Which bonds are tax-exempt? ›

Municipal Bonds

Most bonds issued by government agencies are tax-exempt. This means interest on these bonds are excluded from gross income for federal tax purposes.

Can you ever lose money on an I bond? ›

You can count on a Series I bond to hold its value; that is, the bond's redemption value will not decline.

What is the new I bond rate for May 2024? ›

May 1, 2024. Series EE savings bonds issued May 2024 through October 2024 will earn an annual fixed rate of 2.70% and Series I savings bonds will earn a composite rate of 4.28%, a portion of which is indexed to inflation every six months.

Are I bonds better than CDs? ›

If you're stashing cash for just a few years, locking in one of today's historically high CD rates is the better bet. But for long-haul savings, I bonds can ensure your cash is always safely out-earning inflation.
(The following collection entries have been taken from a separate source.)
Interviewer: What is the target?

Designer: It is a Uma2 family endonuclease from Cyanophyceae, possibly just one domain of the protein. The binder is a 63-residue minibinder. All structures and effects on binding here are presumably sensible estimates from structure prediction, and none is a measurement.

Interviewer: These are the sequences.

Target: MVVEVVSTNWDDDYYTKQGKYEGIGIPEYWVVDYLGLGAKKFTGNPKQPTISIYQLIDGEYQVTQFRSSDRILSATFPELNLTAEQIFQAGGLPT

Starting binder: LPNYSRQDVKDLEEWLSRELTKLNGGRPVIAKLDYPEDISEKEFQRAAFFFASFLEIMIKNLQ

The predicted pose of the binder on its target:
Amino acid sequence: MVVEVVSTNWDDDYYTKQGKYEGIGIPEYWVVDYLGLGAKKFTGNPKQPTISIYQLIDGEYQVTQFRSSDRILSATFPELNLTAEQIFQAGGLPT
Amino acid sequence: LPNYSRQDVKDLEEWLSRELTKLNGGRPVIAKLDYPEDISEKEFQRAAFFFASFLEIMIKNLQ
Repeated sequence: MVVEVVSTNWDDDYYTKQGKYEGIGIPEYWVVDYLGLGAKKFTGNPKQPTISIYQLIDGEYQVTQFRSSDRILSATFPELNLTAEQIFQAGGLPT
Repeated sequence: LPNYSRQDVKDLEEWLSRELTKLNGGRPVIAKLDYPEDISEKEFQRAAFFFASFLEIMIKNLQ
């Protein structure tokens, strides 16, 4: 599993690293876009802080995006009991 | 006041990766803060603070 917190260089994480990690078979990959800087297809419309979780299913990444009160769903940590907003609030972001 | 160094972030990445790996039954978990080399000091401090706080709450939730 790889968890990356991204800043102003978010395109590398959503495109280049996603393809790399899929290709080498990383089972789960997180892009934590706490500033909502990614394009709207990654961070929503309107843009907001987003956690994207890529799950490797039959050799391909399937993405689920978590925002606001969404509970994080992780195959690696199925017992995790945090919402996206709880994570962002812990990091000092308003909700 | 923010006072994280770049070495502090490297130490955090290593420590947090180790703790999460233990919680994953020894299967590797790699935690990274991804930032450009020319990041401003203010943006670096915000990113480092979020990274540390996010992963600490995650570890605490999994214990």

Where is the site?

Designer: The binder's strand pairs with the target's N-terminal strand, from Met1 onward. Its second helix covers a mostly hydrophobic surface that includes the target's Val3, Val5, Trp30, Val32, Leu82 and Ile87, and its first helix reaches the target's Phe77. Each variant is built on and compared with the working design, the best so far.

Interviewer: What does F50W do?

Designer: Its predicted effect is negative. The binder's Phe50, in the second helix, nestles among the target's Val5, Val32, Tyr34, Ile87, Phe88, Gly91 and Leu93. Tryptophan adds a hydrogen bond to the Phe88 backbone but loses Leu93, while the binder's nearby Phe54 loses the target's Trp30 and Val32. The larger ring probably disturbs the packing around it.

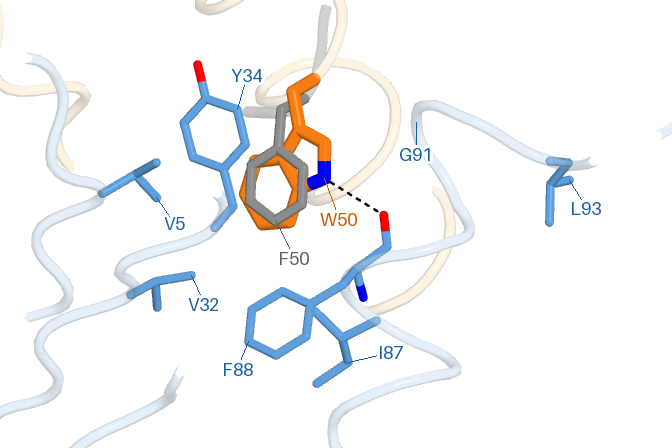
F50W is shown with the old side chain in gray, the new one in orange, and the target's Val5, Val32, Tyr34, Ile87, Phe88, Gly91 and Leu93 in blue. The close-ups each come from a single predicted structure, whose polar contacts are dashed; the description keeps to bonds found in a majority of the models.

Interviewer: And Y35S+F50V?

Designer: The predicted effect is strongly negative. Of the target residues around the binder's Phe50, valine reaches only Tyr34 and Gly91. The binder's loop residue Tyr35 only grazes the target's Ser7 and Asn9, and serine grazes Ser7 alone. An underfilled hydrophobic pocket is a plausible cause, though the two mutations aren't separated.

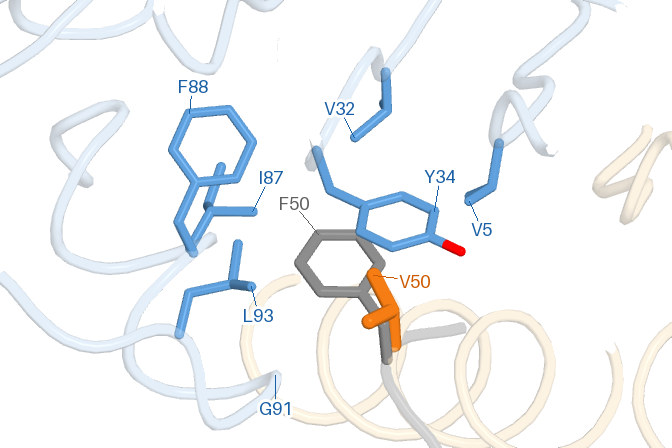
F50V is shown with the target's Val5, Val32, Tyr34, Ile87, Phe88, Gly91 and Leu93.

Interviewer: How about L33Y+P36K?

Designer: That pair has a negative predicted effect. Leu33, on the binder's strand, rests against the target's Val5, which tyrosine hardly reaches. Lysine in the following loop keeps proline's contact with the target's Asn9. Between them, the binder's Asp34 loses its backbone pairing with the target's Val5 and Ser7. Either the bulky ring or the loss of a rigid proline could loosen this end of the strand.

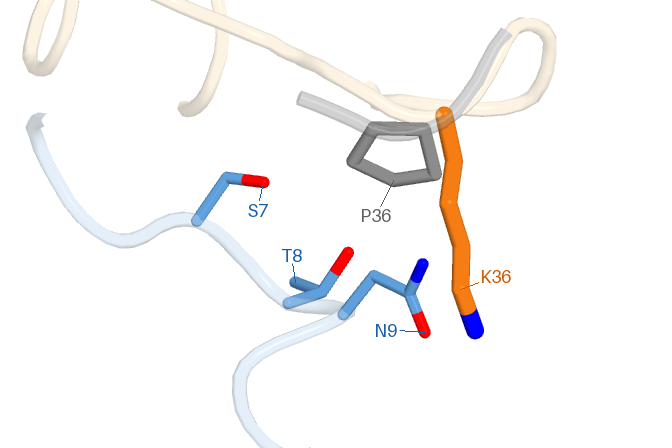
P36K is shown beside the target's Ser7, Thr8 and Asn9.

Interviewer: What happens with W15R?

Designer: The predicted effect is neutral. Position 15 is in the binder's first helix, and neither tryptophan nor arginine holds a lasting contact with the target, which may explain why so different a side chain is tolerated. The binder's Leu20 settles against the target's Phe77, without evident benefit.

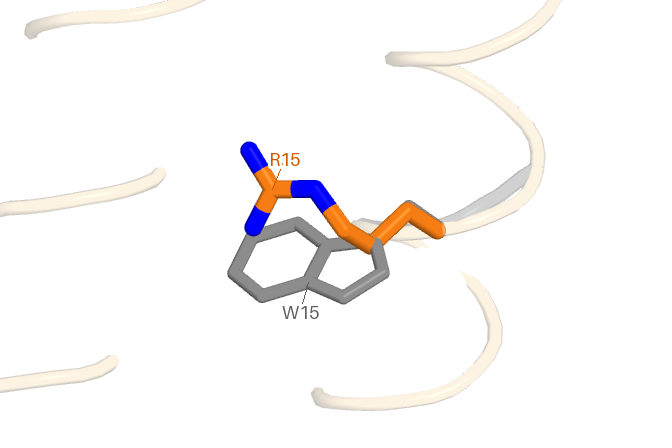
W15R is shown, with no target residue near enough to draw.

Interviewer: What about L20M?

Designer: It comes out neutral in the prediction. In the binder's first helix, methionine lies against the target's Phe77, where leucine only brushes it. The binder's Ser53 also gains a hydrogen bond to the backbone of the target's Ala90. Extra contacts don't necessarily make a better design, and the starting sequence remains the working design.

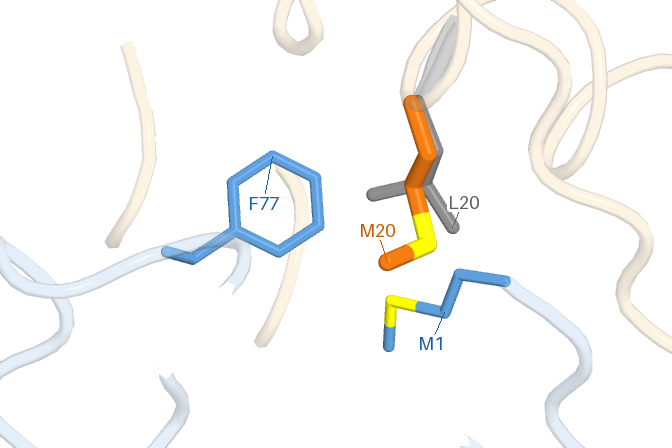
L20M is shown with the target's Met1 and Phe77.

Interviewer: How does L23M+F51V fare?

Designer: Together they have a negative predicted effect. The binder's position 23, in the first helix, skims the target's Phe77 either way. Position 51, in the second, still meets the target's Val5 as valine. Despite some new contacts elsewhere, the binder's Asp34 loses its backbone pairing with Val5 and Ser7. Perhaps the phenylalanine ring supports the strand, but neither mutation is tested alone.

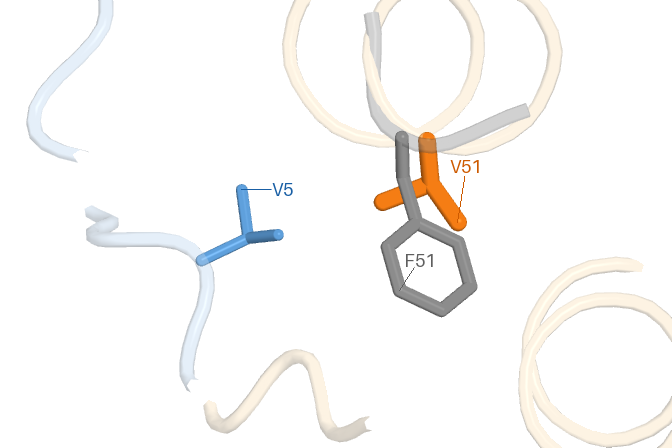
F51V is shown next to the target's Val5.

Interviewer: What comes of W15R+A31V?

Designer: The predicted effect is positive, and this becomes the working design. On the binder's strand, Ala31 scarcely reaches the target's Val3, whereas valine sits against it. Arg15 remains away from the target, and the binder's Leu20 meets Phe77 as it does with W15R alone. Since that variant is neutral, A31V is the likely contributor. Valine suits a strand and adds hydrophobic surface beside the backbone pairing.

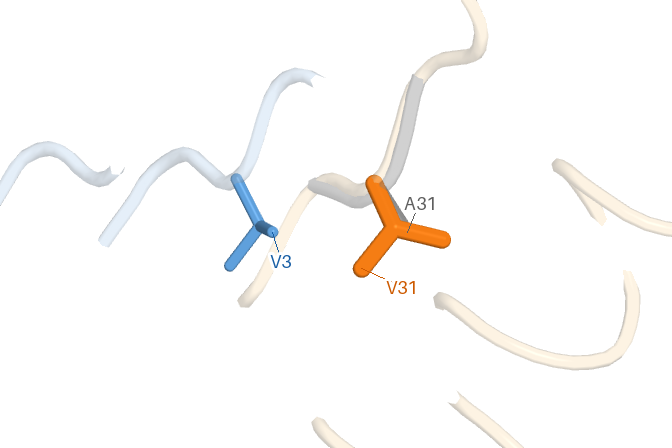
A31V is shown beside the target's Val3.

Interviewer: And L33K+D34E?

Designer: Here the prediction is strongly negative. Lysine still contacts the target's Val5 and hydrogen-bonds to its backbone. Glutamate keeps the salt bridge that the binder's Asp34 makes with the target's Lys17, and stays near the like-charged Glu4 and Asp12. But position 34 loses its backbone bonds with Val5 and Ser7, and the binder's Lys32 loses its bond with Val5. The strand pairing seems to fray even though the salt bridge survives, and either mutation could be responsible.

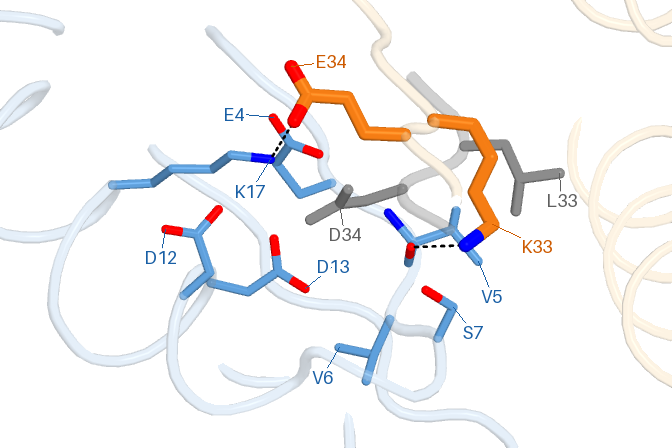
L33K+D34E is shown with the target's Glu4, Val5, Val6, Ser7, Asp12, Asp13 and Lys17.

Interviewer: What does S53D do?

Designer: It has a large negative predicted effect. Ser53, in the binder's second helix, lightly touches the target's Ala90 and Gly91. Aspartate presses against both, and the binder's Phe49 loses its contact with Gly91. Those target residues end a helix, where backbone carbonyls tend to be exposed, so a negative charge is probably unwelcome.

How do I withhold taxes from TreasuryDirect? ›

Paying taxes early through withholding

We can withhold up to 50 percent of the interest you earn. To withhold taxes: TreasuryDirect: In your TreasuryDirect account, tell us the percent to withhold. Legacy Treasury Direct: Call or write to us to tell us the percent to withhold.

How long should you hold series I bonds? ›

Can I cash it in before 30 years? You can cash in (redeem) your I bond after 12 months. However, if you cash in the bond in less than 5 years, you lose the last 3 months of interest. For example, if you cash in the bond after 18 months, you get the first 15 months of interest.

How much is a $100 savings bond worth after 30 years? ›

How to get the most value from your savings bonds
Face ValuePurchase Amount30-Year Value (Purchased May 1990)
$50 Bond$100$207.36
$100 Bond$200$414.72
$500 Bond$400$1,036.80
$1,000 Bond$800$2,073.60
May 7, 2024

Who pays taxes on I bonds? ›

Does everyone have to pay taxes on I bonds? If your name appears as the owner of record for the I bond, you are responsible for the taxes. If you co-own the bond, you and the other person must each report the interest in proportion to how much you each paid for the bond.

What happens to an I bond when the owner dies? ›

The surviving person becomes the owner as if the survivor had been the only owner from the date we issued the bond.

Do I list a beneficiary on I bonds? ›

First, you can name a person as either a co-owner or beneficiary. You likely want to name a beneficiary. Either way, at your death that person gets the bond. The survivor then owns the bond as if he or she had owned it from the beginning.

How much tax will I pay on bonds? ›

The tax rate charged will depend on how long you held the bond. If you've held it for less than a year, you'll be charged at your regular income tax rate. Bonds held for more than a year will be subject to potentially lower long-term capital gains rates.

How much is a $1000 savings bond worth after 30 years? ›

How to get the most value from your savings bonds
Face ValuePurchase Amount30-Year Value (Purchased May 1990)
$50 Bond$100$207.36
$100 Bond$200$414.72
$500 Bond$400$1,036.80
$1,000 Bond$800$2,073.60
May 7, 2024

Do you pay taxes on bonds when they mature? ›

Owners can wait to pay the taxes when they cash in the bond, when the bond matures, or when they relinquish the bond to another owner. Alternatively, they may pay the taxes yearly as interest accrues. 1 Most owners choose to defer the taxes until they redeem the bond.

How to avoid paying taxes on interest income? ›

You can make a number of moves to ease the tax burden from savings account interest, which include:
  1. Investing in a tax-deferred account such as a traditional individual retirement account or a 401(k).
  2. Stashing money in a tax-exempt account such as a Roth 401(k) or a Roth IRA.